* _PROBLEM_
Which lines in the records below mention the word "nanobody"? Copy each one out.

══ EXTRACTED INFORMATION ══

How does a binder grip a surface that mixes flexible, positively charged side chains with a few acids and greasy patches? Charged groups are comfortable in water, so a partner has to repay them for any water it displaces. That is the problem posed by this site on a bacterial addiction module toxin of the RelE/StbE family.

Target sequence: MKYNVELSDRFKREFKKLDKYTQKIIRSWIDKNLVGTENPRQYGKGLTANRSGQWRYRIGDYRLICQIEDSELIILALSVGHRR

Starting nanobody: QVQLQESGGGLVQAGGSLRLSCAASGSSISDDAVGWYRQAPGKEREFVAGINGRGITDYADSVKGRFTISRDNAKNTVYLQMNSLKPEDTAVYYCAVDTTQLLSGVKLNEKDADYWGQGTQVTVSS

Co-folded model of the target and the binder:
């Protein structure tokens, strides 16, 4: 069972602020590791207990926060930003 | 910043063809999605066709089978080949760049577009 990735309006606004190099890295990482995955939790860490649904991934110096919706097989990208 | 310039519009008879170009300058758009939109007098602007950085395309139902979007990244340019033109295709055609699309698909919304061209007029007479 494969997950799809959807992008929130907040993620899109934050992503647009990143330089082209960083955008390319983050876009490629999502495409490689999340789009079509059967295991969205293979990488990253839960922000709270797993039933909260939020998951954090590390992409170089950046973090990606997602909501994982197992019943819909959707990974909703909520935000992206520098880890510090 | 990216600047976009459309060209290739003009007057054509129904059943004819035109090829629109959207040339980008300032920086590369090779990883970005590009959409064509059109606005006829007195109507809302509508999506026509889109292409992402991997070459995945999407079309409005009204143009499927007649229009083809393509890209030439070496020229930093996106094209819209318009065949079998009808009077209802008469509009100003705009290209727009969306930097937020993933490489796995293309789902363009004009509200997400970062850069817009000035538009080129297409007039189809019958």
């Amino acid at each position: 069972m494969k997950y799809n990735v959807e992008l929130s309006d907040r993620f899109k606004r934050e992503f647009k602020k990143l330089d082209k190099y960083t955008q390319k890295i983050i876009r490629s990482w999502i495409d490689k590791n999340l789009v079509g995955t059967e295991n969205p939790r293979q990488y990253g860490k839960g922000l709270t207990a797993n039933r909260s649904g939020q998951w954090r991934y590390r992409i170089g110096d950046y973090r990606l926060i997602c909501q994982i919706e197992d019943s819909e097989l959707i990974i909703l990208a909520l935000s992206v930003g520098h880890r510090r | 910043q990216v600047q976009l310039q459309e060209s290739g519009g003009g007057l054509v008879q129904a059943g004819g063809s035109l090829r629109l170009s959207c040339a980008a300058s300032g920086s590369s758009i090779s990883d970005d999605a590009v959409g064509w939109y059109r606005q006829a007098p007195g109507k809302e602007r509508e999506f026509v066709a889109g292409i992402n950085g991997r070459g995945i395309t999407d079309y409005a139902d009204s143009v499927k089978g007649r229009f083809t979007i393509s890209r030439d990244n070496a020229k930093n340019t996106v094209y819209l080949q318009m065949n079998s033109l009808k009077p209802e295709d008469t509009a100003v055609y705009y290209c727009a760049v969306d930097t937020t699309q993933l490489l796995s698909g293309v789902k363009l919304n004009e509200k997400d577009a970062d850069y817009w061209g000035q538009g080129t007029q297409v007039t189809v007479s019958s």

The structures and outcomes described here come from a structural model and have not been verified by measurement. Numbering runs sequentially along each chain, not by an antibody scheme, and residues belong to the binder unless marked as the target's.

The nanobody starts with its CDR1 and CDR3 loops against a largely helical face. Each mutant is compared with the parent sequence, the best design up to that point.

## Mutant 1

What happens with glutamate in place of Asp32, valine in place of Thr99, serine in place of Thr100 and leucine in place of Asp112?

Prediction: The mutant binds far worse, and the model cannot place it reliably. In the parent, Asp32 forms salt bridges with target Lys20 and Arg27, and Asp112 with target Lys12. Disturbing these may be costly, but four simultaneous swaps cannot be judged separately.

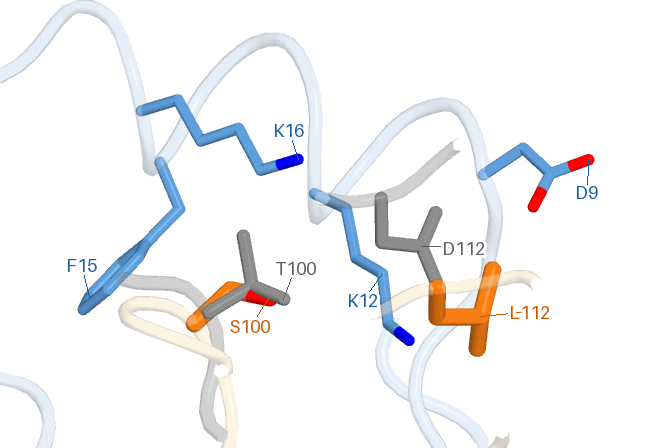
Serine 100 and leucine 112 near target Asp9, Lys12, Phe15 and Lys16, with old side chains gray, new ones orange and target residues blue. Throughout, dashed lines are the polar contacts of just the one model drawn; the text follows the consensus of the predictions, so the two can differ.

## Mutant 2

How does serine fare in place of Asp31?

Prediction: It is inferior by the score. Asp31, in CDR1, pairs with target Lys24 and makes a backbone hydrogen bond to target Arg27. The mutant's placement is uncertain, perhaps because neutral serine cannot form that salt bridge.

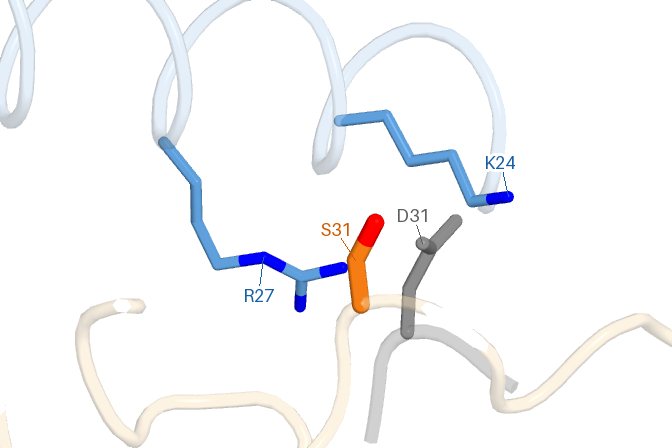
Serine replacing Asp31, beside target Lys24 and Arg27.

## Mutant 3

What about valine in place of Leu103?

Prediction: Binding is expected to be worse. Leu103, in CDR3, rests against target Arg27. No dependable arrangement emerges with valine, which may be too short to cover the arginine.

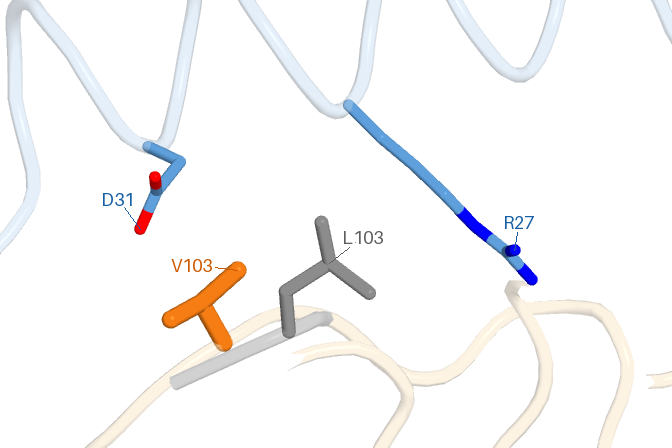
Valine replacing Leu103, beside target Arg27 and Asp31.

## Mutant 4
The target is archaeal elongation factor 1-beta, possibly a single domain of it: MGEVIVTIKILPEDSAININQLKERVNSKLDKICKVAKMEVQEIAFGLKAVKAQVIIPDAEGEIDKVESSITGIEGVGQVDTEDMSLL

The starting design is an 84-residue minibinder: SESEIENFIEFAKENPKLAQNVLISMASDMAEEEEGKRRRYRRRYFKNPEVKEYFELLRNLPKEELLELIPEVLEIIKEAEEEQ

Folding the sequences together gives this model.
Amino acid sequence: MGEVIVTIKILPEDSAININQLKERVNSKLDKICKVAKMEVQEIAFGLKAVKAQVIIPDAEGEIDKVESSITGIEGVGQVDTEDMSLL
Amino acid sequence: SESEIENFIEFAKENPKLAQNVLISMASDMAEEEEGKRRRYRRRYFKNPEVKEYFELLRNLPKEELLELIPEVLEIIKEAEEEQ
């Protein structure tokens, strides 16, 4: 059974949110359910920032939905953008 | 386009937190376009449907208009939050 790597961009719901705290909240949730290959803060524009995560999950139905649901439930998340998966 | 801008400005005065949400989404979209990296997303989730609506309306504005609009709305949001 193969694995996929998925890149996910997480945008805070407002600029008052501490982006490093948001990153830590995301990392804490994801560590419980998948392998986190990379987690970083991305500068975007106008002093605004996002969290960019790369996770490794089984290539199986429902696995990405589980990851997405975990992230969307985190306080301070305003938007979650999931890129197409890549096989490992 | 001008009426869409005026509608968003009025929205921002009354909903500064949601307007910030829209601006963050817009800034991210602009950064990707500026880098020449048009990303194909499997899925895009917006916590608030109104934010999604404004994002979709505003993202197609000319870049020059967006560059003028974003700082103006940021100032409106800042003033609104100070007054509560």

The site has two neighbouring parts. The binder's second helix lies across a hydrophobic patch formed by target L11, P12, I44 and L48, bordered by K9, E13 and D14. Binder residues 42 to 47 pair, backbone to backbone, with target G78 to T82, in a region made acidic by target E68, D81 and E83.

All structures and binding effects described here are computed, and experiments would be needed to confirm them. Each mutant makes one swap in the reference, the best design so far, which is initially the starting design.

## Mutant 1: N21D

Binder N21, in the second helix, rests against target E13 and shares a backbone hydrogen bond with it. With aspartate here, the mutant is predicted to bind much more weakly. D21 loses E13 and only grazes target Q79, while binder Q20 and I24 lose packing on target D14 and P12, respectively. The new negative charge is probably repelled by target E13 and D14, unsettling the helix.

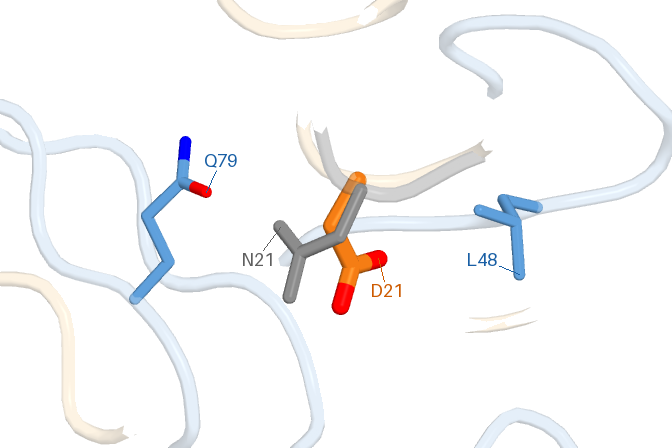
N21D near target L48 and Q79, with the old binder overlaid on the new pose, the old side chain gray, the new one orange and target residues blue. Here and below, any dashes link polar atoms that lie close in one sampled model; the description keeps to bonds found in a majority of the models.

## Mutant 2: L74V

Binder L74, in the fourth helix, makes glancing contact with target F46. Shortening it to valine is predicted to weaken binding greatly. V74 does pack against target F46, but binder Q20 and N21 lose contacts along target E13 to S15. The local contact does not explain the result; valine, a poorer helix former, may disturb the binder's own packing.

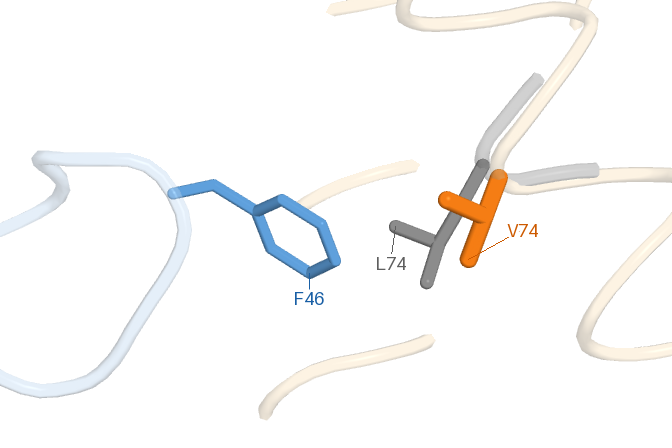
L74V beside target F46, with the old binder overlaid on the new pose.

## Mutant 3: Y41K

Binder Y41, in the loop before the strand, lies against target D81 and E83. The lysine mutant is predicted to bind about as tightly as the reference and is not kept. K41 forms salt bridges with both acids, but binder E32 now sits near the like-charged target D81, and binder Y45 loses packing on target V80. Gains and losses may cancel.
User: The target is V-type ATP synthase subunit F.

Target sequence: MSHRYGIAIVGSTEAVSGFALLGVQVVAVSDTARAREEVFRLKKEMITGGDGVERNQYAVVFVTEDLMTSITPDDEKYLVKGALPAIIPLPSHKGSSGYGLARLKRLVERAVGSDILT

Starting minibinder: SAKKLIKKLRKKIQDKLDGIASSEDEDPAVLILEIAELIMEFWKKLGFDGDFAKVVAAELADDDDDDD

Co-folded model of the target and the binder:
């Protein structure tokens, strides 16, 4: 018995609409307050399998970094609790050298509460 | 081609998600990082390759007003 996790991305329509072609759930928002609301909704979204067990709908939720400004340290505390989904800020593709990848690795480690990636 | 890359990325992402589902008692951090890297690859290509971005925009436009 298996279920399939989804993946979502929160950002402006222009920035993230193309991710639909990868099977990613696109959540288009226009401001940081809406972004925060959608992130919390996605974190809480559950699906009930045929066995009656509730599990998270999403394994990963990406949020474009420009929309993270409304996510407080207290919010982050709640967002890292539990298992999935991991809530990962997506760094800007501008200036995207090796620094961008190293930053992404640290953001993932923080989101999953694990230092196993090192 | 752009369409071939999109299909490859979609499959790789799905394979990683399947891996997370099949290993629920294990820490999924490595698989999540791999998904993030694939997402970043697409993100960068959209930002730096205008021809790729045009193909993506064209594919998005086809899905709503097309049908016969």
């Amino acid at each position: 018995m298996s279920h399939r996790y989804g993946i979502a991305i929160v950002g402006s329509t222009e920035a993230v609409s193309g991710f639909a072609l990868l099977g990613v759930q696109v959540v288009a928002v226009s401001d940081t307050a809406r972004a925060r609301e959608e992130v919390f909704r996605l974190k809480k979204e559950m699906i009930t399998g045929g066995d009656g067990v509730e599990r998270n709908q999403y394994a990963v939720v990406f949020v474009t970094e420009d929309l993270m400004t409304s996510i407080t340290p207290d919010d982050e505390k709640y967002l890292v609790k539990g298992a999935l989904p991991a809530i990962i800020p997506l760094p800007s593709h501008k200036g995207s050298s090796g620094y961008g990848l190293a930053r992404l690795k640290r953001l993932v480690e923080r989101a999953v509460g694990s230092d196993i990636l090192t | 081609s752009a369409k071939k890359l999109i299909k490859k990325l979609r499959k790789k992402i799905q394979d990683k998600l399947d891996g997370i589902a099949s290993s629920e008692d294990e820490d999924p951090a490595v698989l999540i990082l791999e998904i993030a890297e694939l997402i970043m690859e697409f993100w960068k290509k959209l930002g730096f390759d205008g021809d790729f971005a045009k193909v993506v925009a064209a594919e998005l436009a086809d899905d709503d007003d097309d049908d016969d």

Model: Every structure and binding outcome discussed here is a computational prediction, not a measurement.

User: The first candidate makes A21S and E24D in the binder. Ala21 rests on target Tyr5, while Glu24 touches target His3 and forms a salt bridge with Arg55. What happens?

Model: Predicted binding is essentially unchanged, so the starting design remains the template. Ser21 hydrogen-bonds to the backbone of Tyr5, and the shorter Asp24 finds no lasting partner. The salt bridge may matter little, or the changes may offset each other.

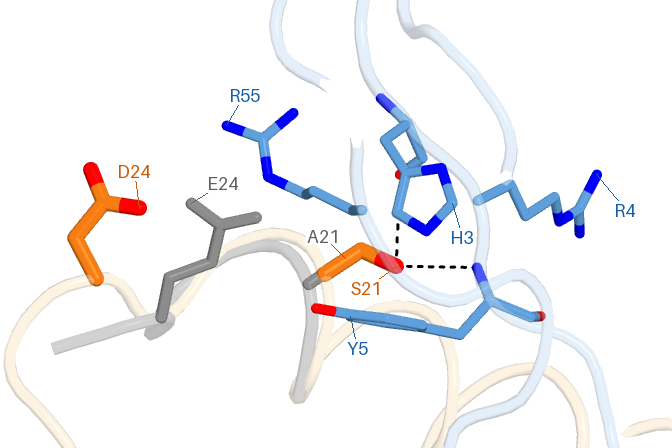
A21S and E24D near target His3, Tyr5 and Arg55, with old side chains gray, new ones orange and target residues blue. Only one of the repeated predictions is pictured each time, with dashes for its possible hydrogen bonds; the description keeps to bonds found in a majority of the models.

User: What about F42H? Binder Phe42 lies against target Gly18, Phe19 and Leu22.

═══

* _FINAL ANSWER_
Starting nanobody: QVQLQESGGGLVQAGGSLRLSCAASGSSISDDAVGWYRQAPGKEREFVAGINGRGITDYADSVKGRFTISRDNAKNTVYLQMNSLKPEDTAVYYCAVDTTQLLSGVKLNEKDADYWGQGTQVTVSS
The nanobody starts with its CDR1 and CDR3 loops against a largely helical face. Each mutant is compared with the parent sequence, the best design up to that point.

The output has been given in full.